Task to complete: When writing out the entries below, keep only the lines from the line with "Helix 1 ran" to the line with "Tyr3Trp beside target", both included, exactly as they are, and leave the pictures aside.

Items listed in a dataset:
........
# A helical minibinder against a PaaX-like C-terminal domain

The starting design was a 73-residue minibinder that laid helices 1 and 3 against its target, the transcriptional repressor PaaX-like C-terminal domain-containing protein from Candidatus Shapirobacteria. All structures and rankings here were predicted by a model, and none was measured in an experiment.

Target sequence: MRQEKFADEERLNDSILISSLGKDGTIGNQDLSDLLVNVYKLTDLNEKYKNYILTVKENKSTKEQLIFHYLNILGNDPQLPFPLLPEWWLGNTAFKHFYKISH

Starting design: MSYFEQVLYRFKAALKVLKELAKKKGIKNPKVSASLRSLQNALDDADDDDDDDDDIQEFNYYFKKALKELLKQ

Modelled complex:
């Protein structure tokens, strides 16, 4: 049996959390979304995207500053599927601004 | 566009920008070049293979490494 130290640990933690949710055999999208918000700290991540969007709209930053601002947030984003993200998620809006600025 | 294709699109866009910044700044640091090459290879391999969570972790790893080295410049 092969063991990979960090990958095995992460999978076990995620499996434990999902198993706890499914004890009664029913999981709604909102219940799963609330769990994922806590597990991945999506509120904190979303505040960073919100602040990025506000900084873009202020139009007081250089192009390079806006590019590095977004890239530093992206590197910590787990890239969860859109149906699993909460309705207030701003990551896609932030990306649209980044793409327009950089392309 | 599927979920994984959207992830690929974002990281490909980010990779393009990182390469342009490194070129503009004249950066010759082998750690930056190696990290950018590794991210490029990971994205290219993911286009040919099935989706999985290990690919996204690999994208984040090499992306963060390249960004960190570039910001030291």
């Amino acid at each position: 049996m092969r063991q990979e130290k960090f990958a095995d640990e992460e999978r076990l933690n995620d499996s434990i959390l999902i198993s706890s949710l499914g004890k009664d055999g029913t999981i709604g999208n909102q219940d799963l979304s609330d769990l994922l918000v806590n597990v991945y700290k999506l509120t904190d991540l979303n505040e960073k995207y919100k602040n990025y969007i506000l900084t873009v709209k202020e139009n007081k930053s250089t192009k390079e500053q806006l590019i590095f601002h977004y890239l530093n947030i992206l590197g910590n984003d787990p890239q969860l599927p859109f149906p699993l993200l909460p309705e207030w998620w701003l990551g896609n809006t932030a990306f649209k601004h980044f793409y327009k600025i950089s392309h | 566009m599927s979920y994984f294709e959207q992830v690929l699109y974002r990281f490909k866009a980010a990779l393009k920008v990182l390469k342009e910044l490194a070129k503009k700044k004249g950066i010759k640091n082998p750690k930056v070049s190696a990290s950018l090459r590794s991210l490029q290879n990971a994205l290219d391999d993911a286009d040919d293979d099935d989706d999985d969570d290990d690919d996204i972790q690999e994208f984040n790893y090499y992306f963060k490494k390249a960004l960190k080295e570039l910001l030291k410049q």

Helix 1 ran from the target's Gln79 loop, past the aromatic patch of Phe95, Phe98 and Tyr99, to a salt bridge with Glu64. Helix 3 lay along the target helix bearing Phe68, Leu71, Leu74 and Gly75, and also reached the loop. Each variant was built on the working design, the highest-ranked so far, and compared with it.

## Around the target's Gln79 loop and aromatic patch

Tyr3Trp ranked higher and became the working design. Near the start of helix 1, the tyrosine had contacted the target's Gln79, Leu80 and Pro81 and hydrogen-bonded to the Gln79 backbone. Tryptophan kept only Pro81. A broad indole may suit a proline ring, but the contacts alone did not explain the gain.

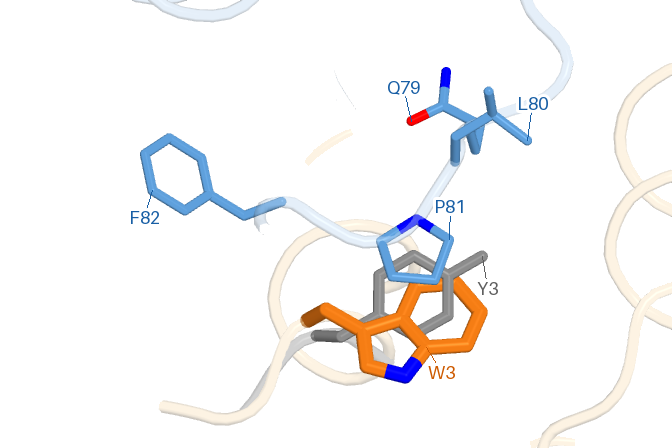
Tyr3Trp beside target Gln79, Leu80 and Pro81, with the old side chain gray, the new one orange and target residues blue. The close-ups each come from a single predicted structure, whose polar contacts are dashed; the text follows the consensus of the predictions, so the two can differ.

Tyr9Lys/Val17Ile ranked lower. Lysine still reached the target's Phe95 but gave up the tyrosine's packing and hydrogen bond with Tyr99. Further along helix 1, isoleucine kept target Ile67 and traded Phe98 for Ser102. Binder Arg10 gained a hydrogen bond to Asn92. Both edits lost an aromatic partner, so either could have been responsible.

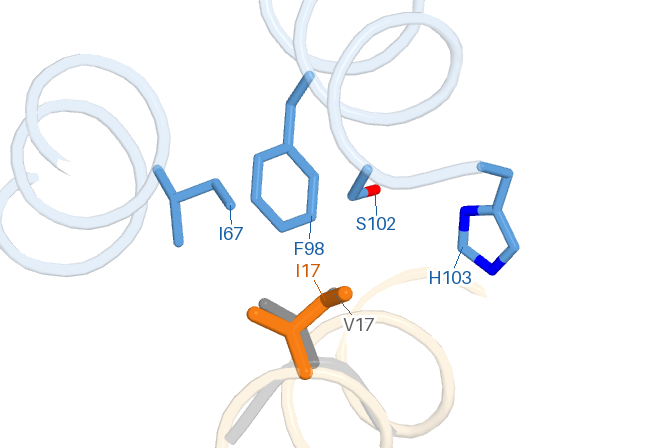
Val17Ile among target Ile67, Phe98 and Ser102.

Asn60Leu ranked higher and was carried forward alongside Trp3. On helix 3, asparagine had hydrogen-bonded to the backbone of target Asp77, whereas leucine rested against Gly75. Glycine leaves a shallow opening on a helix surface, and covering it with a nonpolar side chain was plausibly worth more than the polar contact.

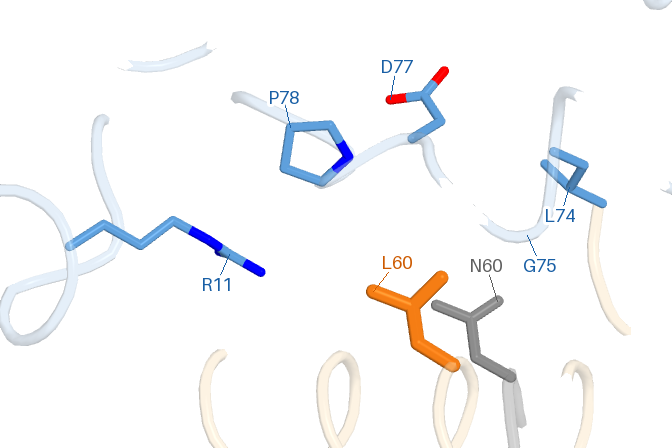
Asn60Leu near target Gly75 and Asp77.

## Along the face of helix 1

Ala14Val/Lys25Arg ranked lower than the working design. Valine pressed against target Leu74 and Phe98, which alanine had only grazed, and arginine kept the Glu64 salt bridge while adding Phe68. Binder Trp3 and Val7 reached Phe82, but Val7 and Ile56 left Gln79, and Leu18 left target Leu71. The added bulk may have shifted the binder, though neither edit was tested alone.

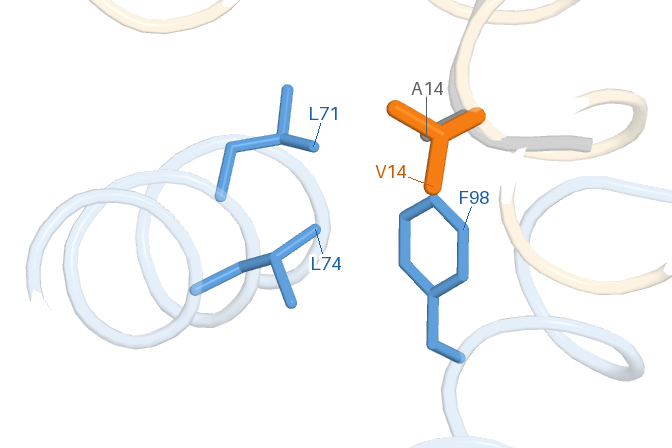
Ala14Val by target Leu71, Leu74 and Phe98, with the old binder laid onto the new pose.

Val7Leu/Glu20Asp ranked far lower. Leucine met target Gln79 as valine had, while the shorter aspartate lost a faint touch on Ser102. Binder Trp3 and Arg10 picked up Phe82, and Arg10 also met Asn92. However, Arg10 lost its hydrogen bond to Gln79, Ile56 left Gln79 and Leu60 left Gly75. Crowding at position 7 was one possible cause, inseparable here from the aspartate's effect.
........
Response to the task:
Helix 1 ran from the target's Gln79 loop, past the aromatic patch of Phe95, Phe98 and Tyr99, to a salt bridge with Glu64. Helix 3 lay along the target helix bearing Phe68, Leu71, Leu74 and Gly75, and also reached the loop. Each variant was built on the working design, the highest-ranked so far, and compared with it.

## Around the target's Gln79 loop and aromatic patch

Tyr3Trp ranked higher and became the working design. Near the start of helix 1, the tyrosine had contacted the target's Gln79, Leu80 and Pro81 and hydrogen-bonded to the Gln79 backbone. Tryptophan kept only Pro81. A broad indole may suit a proline ring, but the contacts alone did not explain the gain.

Tyr3Trp beside target Gln79, Leu80 and Pro81, with the old side chain gray, the new one orange and target residues blue. The close-ups each come from a single predicted structure, whose polar contacts are dashed; the text follows the consensus of the predictions, so the two can differ.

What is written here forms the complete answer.